Even exercise can be complicated for people with Type 1 diabetes, she says. Aerobic and endurance exercise can drop blood sugar and keep it dampened for 18 to 24 hours. In contrast, the adrenaline and cortisol released during strength training can actually increase blood sugars, she says.
Terrell gravitated toward running, starting with a 5-kilometer race in early 2019 and a mini-duathlon that July – both of which Callie trained for with him.
“When I crossed the finish line, I’m hyperventilating because I’m crying,” Terrell said. “I still cry when I finish races sometimes. I think it comes down to thinking I never would do that. I can’t explain the impact of resigning yourself to a future and then proving yourself wrong.”

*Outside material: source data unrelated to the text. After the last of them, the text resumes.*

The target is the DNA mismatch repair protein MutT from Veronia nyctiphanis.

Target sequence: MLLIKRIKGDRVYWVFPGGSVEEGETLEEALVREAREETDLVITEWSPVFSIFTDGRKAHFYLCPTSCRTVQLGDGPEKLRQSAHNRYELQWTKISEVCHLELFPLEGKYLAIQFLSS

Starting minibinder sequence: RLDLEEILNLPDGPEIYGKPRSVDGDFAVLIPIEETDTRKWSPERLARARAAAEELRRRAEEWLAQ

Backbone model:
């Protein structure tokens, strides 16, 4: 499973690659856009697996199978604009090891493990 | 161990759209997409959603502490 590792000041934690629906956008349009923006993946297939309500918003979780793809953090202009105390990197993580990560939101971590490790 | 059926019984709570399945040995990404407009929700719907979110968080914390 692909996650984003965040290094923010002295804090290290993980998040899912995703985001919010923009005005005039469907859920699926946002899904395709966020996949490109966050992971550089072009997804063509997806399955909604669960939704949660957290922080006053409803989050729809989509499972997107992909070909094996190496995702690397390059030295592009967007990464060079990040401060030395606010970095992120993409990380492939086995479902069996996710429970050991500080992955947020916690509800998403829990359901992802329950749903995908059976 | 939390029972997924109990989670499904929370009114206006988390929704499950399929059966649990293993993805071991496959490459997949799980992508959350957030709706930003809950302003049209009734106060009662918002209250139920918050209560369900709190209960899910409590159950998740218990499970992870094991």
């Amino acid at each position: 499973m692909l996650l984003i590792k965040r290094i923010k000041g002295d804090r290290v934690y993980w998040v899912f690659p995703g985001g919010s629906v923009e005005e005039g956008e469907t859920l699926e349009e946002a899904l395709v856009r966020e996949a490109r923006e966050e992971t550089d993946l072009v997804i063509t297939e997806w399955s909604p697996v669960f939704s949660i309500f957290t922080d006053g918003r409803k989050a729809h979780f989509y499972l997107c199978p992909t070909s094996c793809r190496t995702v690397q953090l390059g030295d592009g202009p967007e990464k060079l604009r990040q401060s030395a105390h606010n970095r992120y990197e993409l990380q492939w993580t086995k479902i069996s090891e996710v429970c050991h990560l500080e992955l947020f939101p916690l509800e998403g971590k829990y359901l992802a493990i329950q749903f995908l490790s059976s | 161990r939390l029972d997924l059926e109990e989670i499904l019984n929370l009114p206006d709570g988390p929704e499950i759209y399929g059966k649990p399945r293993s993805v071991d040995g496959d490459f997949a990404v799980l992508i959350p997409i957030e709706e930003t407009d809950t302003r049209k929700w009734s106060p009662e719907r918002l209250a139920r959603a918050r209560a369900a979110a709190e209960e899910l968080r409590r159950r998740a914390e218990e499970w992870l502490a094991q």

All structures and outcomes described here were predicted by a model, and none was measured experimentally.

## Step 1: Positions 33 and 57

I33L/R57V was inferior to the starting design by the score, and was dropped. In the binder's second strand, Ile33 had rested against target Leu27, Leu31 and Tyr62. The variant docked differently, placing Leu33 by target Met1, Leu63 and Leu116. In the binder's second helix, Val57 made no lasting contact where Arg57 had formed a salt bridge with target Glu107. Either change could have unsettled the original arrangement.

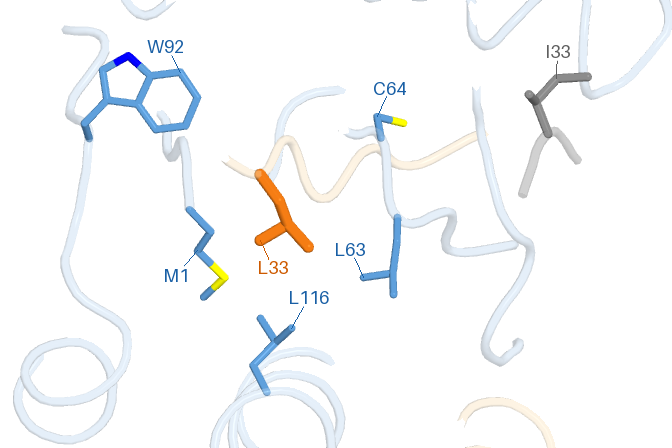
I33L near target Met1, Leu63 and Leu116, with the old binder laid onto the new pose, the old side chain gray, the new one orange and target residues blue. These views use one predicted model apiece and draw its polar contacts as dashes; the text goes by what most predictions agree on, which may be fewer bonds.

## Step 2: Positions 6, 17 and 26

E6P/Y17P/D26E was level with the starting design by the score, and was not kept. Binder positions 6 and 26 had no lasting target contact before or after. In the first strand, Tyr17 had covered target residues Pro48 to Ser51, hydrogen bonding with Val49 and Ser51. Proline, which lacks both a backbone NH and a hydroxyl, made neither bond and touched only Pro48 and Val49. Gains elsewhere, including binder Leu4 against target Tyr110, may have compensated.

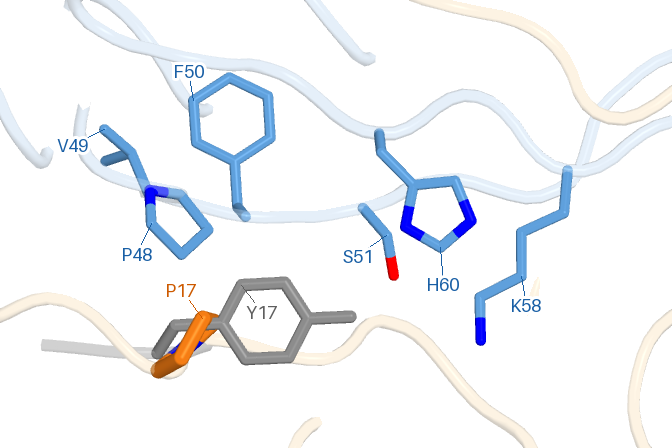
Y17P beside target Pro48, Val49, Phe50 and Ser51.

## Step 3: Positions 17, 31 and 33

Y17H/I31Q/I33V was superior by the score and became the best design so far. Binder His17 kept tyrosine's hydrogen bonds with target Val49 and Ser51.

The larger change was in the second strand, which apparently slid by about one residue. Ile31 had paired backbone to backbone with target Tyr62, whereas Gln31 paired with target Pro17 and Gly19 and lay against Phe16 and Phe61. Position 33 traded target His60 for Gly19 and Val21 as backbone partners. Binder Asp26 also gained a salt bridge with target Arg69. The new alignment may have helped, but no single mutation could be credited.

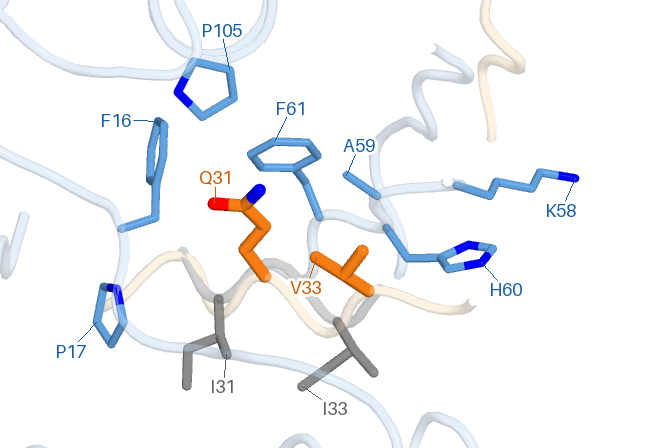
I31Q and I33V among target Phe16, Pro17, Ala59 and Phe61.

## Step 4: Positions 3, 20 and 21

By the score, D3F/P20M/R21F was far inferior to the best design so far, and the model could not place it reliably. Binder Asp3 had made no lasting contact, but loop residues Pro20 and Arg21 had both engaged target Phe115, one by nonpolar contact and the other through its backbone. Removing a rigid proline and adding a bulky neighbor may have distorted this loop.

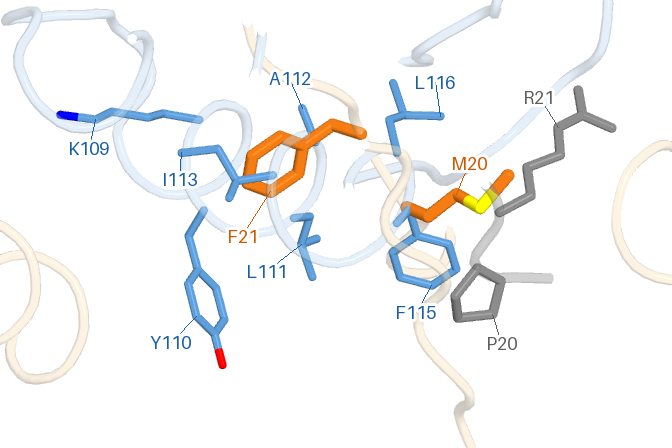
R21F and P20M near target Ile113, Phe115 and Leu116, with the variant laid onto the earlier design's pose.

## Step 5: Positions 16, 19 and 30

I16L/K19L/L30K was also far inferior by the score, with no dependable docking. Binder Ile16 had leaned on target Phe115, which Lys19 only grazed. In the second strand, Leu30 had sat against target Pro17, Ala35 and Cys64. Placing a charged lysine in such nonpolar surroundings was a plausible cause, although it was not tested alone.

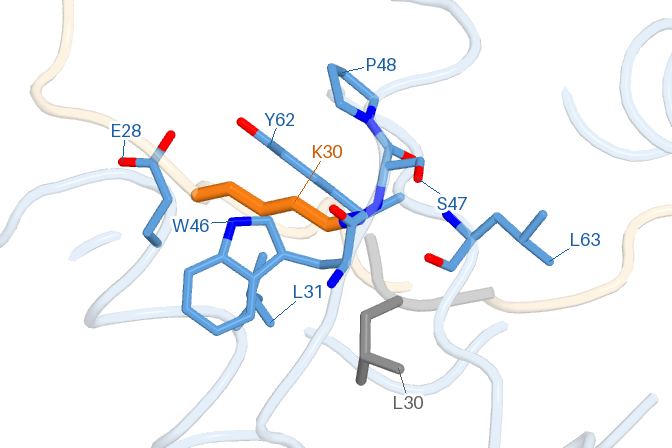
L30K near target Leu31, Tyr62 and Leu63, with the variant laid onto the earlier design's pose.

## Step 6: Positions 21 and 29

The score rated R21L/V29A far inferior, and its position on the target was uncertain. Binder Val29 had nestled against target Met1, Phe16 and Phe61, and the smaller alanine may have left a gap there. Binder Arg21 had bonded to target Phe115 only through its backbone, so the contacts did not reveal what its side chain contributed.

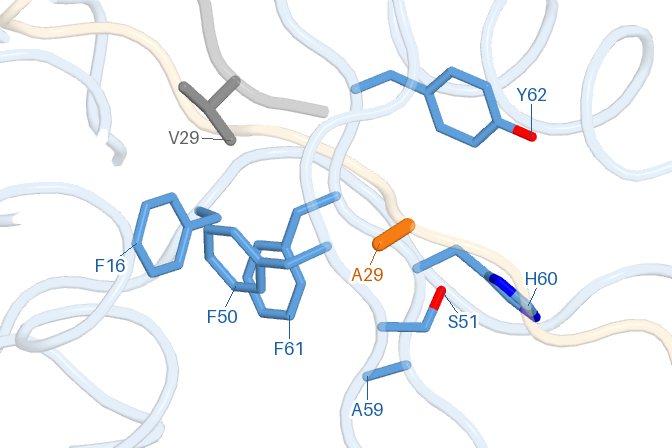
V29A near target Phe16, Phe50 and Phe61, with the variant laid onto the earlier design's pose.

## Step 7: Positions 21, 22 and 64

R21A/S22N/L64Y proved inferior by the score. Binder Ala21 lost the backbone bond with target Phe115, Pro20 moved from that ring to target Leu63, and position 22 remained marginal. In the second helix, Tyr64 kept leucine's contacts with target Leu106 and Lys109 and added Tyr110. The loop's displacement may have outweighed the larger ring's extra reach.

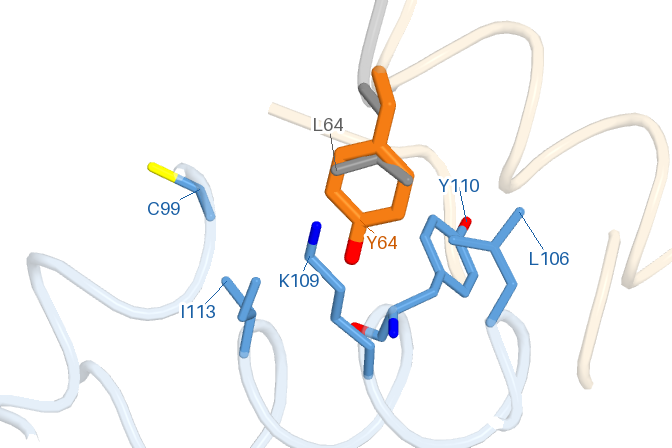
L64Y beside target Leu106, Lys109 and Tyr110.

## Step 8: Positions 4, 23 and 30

Those other races included an informal running of the Bighorn Trail Run’s 18-miler in June 2020 (the actual race was cancelled due to COVID-19) and, this past June, the Bighorn’s 32-miler. Before that one, he checked in with Low Wang.
She talked him through the dangers of low blood sugar, the importance of hydration and steady carbohydrate intake, and how to handle the settings of the hybrid closed-loop system, among other things. Then she said, “Best of luck. We believe in you.”
That belief proved well-founded. Twelve hours after he started, Terrell crossed the finish line with tears in his eyes after completing his first ultramarathon.
“I can’t accurately express the value, when you have an illness like this, of somebody caring for you, or feeling like you’re being cared for,” he said. “Because otherwise, it can be such a heavy lift.”
He has raced again since, and will continue to. He’ll also tend to the big garden he and Callie planted, go fly fishing and hunting, and, come winter, continue with a new hobby of skiing. While his story alone serves as an example of how a person with Type 1 diabetes can, with the right team, take control again, he does have advice for those who are embarking down the path toward living life while managing Type 1 diabetes.
“It’s not like a puzzle that you solve. It’s a journey, but you being an active participant in caring about yourself in that process is critical,” Terrell said. “And you’re worth it. So do it.”